What is needed:
All lines in the records below with the word "earlier" must be returned.

Provided data:
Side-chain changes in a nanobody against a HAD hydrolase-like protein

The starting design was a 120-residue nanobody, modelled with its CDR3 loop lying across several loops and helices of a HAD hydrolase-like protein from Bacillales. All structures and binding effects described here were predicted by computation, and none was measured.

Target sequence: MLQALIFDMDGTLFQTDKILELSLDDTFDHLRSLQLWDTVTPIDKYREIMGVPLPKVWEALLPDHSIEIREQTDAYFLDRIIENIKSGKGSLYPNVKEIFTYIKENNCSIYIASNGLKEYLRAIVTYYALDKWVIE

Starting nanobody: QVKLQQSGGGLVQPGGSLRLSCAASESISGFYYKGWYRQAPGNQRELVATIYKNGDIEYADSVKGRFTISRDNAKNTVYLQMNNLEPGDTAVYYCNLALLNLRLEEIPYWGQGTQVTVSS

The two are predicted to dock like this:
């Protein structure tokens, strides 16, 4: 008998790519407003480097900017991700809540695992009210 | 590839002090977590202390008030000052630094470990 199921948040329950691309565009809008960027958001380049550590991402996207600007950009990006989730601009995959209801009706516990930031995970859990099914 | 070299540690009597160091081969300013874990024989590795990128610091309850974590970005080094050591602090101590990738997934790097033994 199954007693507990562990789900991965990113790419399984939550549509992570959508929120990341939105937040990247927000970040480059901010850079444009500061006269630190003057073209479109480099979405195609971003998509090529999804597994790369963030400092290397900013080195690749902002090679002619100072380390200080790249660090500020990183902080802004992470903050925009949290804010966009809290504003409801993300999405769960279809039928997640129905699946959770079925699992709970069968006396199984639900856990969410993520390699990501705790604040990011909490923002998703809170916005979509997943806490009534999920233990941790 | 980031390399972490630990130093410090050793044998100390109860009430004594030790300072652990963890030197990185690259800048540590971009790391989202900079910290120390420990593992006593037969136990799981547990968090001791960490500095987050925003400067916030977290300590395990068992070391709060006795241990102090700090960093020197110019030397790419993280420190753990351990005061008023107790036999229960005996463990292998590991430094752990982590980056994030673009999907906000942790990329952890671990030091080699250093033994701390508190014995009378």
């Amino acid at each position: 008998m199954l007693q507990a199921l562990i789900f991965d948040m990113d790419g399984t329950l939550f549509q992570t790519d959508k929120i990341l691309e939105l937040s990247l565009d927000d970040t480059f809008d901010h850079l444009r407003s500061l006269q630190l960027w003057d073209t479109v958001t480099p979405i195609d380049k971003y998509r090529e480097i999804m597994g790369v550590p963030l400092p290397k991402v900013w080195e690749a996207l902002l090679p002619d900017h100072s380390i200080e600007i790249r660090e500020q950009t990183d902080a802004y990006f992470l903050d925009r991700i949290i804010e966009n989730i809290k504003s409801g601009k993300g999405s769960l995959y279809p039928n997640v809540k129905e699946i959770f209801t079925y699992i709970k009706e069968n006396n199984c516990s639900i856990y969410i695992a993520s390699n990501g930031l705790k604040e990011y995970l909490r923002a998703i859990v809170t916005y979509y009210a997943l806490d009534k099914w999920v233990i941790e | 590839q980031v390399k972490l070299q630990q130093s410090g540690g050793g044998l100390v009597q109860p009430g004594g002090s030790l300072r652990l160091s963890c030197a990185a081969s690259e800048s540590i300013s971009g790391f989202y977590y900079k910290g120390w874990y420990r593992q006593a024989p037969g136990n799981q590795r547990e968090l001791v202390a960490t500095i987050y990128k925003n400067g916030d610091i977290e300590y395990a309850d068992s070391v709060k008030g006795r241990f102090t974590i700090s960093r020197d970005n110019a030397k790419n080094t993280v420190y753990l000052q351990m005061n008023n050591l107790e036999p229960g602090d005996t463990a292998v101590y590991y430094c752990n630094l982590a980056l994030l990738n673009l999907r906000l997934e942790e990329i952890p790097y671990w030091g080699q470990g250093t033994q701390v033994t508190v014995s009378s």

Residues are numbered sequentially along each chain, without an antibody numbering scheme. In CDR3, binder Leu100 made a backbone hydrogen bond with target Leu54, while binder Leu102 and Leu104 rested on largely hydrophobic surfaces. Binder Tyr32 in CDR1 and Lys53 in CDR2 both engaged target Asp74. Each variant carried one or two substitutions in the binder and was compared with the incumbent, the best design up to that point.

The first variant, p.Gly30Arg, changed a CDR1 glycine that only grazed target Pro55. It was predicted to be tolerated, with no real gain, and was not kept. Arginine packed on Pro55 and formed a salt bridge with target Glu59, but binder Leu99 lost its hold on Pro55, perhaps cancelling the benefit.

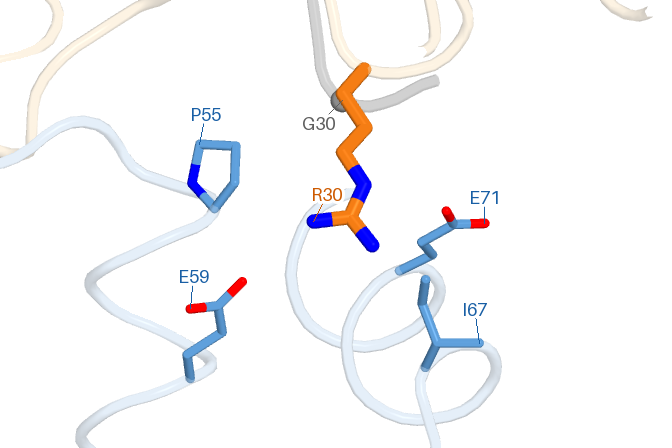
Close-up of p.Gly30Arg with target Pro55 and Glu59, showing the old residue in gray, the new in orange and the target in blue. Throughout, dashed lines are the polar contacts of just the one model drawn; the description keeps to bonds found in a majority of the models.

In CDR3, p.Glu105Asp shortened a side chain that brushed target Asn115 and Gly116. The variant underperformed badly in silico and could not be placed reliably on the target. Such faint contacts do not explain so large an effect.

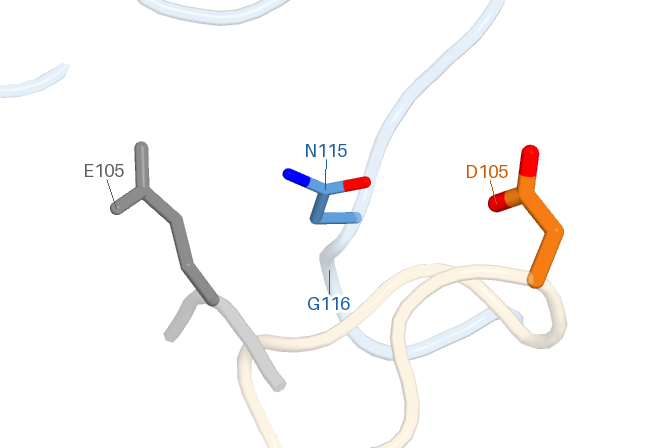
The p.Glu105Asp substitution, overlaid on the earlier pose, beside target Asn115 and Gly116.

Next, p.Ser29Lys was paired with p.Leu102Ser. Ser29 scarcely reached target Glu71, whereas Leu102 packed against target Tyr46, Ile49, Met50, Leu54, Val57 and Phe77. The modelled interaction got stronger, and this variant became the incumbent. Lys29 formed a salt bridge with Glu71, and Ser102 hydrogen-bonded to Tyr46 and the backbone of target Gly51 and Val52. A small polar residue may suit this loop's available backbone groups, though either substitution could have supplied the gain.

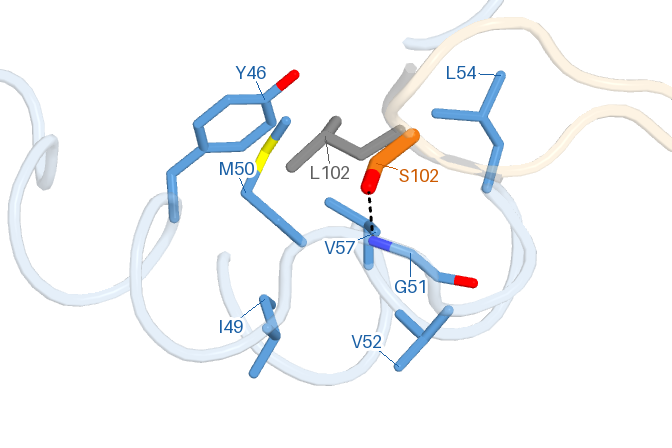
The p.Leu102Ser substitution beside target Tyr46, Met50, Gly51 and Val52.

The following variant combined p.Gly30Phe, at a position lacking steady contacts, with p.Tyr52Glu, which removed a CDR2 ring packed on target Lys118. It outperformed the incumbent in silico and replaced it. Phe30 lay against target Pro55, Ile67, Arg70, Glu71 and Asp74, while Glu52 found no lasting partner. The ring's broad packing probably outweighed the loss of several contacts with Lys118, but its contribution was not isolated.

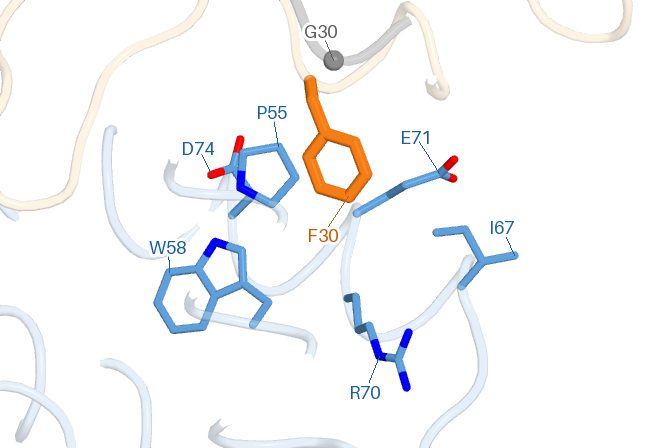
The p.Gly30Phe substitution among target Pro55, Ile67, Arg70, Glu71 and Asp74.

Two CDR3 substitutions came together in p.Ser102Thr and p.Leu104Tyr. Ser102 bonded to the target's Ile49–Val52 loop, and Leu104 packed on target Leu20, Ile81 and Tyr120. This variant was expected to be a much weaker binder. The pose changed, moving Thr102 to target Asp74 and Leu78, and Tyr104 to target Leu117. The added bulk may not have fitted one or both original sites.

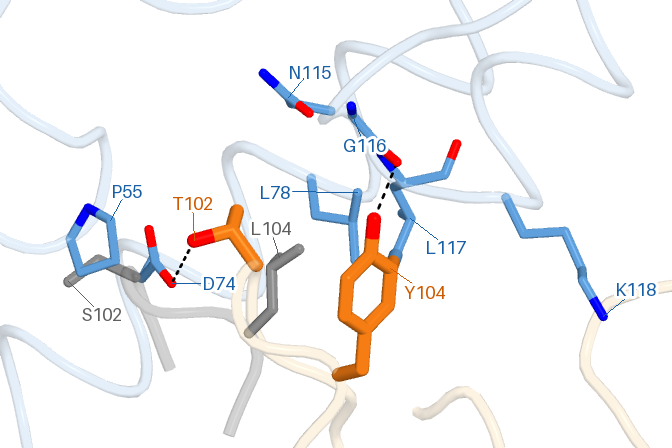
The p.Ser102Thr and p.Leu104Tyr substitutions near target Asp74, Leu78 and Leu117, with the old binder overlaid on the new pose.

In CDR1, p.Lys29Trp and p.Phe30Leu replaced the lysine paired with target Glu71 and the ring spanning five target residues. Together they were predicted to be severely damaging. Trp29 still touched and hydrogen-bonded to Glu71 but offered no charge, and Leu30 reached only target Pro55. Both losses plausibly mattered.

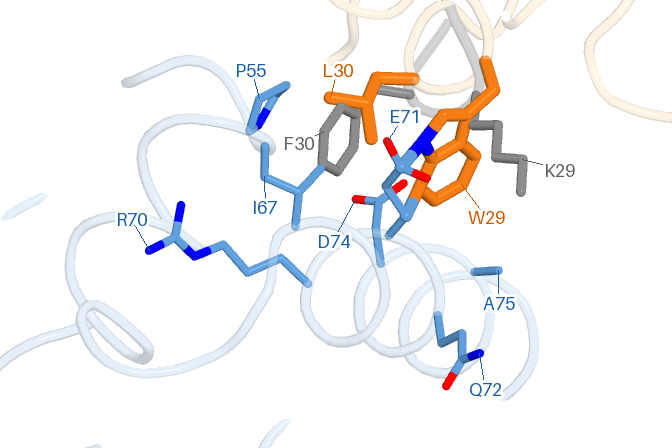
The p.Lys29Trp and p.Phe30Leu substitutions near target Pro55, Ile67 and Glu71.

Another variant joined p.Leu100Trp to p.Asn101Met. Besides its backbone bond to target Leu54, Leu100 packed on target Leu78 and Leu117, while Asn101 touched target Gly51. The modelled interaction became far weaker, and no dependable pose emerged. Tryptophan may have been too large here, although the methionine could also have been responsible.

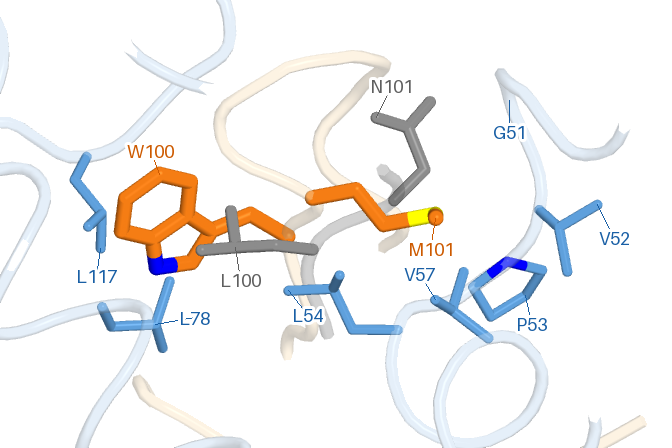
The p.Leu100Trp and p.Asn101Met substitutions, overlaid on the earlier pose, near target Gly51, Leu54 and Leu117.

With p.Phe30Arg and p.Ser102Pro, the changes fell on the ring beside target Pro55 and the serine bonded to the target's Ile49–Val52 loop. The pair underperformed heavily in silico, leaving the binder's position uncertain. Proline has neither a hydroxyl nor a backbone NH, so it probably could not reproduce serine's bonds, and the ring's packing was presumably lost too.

Solution to this exercise:
The p.Glu105Asp substitution, overlaid on the earlier pose, beside target Asn115 and Gly116.
The p.Leu100Trp and p.Asn101Met substitutions, overlaid on the earlier pose, near target Gly51, Leu54 and Leu117.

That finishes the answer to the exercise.